En réalité, comme pour l’adoption même de cette « nouvelle constitution » âgée de 17 ans, ici aussi, il s’est agit pour Paul Biya de tripatouiller le sénat afin de résoudre un problème purement personnel voire familial : il est en effet fort possible que parmi les 30 sénateurs à nommer, se trouve un fils qui sera alors sans aucun doute désigné président du Sénat « à l’unanimité » des sénateurs RDPC, et donc « successeur constitutionnel ». La dictature sans complexe de M. Biya n’est pas incapable d’une telle forfaiture.

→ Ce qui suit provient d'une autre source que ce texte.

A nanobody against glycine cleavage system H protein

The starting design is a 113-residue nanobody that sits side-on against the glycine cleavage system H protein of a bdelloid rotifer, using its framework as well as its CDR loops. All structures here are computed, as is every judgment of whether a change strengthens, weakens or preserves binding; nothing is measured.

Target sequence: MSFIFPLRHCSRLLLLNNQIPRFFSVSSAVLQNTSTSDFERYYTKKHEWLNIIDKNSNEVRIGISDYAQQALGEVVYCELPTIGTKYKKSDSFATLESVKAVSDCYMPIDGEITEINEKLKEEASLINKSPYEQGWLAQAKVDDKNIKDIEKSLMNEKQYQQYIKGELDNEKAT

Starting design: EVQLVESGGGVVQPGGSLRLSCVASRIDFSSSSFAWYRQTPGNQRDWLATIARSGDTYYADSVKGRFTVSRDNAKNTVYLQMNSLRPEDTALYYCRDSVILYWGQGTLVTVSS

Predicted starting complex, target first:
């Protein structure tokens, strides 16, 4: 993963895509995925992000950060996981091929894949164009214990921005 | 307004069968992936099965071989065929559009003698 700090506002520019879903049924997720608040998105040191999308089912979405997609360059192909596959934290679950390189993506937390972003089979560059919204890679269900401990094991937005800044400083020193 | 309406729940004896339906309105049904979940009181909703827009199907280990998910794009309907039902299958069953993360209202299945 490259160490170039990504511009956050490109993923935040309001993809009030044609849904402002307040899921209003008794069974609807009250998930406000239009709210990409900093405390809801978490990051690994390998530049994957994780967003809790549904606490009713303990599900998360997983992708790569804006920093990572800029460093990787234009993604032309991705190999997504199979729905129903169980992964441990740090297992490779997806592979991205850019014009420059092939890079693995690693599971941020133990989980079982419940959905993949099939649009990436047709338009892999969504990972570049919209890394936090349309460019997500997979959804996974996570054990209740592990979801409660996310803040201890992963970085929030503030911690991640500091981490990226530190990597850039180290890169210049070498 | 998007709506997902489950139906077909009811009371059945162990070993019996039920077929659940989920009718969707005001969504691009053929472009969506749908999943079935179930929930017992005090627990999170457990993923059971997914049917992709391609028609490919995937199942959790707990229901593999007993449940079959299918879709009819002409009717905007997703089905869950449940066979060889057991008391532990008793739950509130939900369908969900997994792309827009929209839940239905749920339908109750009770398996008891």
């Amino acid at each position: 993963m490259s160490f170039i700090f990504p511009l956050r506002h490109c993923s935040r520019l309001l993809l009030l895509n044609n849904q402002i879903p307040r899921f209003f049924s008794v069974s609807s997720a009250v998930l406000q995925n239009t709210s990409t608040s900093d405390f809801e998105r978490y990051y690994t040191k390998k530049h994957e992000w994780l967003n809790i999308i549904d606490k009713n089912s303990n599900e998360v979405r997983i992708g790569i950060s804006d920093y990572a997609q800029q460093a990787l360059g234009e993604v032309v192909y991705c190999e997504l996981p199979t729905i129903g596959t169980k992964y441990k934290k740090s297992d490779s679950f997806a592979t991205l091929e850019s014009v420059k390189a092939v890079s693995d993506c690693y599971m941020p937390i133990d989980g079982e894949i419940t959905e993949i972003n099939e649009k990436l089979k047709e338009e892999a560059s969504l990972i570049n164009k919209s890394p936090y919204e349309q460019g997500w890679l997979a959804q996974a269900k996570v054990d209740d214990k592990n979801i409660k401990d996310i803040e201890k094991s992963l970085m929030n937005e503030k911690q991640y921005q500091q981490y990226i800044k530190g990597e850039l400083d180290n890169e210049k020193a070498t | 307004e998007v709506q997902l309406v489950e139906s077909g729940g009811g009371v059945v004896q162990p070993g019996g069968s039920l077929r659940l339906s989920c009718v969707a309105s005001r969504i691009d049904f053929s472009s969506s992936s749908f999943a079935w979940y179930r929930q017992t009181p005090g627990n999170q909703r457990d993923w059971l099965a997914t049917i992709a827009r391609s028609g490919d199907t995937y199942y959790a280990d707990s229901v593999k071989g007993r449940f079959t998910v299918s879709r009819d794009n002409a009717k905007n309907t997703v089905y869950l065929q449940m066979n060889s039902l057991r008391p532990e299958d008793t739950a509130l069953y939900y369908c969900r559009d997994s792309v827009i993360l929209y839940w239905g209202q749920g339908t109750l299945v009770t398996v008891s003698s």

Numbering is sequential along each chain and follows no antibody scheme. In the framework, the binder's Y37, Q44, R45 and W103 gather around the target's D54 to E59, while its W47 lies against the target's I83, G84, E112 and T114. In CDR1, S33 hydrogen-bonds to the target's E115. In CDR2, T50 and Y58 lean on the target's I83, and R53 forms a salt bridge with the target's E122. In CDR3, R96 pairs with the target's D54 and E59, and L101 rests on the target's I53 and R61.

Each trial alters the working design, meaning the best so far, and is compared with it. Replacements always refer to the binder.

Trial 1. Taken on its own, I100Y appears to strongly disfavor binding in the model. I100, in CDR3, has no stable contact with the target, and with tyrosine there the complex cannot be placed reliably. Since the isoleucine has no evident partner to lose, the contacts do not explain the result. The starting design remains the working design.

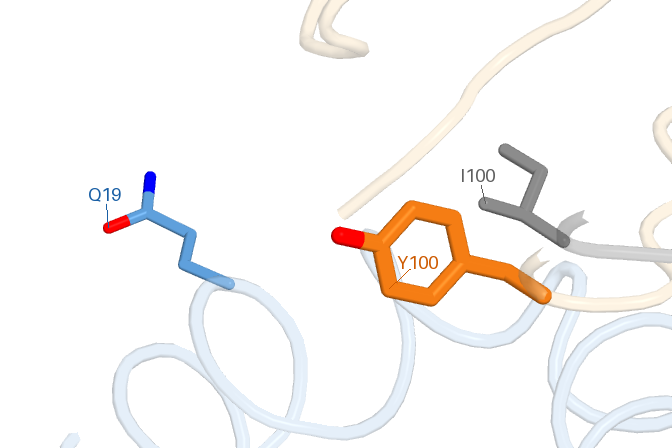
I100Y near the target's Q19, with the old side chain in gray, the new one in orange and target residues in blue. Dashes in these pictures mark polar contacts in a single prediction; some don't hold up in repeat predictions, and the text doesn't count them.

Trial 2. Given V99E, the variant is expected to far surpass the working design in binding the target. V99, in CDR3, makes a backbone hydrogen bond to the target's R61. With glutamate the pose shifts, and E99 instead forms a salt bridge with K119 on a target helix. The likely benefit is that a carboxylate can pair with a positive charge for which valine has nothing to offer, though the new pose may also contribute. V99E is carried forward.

Le plus désolant dans tout ce processus de confiscation de tout un pays par un homme du passé qui plombe chaque jour davantage l’avenir des Kamerunais, c’est qu’il s’accompagne de péones, amuseurs publics et pions des corrida. Une armada « d’intellectuels », de « journalistes » et de politiciens corrompus au service d’un régime dictatorial et sanguinaire, qui tente de faire de cette vaste feymania politique, une « avancée nationale pour le peuple camerounais ».
Quant à certains « opposants » mal éclairés, ils foncent tête baissée comme des taureaux blessés vers le chiffon rouge des « élections-truquées-couleur-ELECAM », allant jusqu’à présenter des listes aux « sénatoriales » alors qu’ils ne disposent même pas de conseillers municipaux susceptibles de leur attribuer un seul siège de sénateur. « Ollé ! » leur a répondu le régime qui s’en est bien amusé, pendant qu’ils fonçaient dans le vide.
Il est donc résolument temps pour les véritables démocrates de cesser de s’intéresser au chiffon rouge des « élections-truquées-couleur-ELECAM », et de cibler directement le matador lui-même. Afin que, sous la menace effective de leur charge, il cesse enfin d’agiter ce ridicule chiffon rouge et mette en place un véritable système électoral démocratique qui lui permettra de sortir de l’arène autrement que sur une civière, déchiqueté par les cornes acérées de la révolte populaire. Il est temps de se mettre puissamment en mouvement pour une véritable démocratie, espérant pour le matador qu’il l’aura compris à temps.
Moïse ESSOH,
Secrétaire exécutif du CODE – Militant de l’UPC dite «des Fidèles».